Start of Working data

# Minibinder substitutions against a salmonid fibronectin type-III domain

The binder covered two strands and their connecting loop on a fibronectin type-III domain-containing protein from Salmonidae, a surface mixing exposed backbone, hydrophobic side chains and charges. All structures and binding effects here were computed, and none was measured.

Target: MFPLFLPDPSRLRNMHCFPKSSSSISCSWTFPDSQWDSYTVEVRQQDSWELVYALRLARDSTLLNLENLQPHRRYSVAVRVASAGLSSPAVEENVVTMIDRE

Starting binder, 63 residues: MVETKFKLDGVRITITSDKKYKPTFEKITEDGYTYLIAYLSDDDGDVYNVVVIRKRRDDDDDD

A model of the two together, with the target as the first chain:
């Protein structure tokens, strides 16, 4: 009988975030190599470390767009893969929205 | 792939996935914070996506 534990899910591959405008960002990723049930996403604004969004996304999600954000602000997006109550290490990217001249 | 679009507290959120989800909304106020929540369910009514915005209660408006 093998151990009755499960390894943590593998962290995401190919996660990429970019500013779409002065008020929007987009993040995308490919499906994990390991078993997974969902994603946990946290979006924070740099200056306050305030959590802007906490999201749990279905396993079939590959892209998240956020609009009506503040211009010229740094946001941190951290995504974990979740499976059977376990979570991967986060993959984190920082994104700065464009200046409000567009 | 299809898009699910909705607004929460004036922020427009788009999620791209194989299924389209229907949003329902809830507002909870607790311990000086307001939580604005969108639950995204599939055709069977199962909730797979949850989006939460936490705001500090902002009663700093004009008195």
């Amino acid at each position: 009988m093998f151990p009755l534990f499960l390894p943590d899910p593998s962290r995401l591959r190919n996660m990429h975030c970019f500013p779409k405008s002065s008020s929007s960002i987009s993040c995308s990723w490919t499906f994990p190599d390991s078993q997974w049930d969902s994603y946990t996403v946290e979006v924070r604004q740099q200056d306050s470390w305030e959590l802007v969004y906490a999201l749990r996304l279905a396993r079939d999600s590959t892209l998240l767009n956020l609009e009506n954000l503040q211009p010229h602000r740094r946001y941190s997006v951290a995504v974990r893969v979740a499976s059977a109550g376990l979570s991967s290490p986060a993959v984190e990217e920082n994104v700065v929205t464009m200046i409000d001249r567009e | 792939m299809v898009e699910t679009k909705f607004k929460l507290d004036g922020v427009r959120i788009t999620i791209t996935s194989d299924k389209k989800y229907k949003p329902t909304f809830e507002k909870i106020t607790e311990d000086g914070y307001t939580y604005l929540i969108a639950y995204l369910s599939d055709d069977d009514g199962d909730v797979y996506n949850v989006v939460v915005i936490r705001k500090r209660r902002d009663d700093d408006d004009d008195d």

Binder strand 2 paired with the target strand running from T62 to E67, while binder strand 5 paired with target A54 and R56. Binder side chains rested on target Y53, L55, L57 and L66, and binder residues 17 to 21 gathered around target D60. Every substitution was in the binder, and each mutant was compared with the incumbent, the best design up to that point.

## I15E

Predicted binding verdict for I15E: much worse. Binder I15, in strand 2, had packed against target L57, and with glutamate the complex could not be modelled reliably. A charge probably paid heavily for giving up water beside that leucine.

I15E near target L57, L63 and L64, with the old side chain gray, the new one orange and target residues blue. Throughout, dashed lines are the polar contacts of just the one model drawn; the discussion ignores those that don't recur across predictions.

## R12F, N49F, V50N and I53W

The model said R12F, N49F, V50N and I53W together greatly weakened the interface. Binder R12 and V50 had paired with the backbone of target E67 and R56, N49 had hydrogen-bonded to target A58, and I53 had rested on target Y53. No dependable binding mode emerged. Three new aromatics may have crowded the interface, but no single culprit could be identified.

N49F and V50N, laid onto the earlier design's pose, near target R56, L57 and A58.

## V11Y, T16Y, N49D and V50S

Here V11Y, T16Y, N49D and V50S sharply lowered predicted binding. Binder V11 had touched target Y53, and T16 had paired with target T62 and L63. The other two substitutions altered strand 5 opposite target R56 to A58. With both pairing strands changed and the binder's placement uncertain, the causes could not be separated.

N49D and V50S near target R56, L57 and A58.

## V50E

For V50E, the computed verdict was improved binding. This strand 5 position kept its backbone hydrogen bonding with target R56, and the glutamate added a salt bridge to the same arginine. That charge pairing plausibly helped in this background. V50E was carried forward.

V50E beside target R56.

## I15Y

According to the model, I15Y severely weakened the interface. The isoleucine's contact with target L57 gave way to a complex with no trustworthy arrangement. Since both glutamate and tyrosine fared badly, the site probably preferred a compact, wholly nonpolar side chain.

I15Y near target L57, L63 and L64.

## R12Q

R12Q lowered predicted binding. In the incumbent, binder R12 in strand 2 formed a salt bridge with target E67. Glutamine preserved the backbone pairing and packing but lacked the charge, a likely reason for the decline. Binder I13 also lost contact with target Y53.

End of Working data

From the records above, return each line that includes "verdict".

> [Completed exercise]
Predicted binding verdict for I15E: much worse. Binder I15, in strand 2, had packed against target L57, and with glutamate the complex could not be modelled reliably. A charge probably paid heavily for giving up water beside that leucine.
For V50E, the computed verdict was improved binding. This strand 5 position kept its backbone hydrogen bonding with target R56, and the glutamate added a salt bridge to the same arginine. That charge pairing plausibly helped in this background. V50E was carried forward.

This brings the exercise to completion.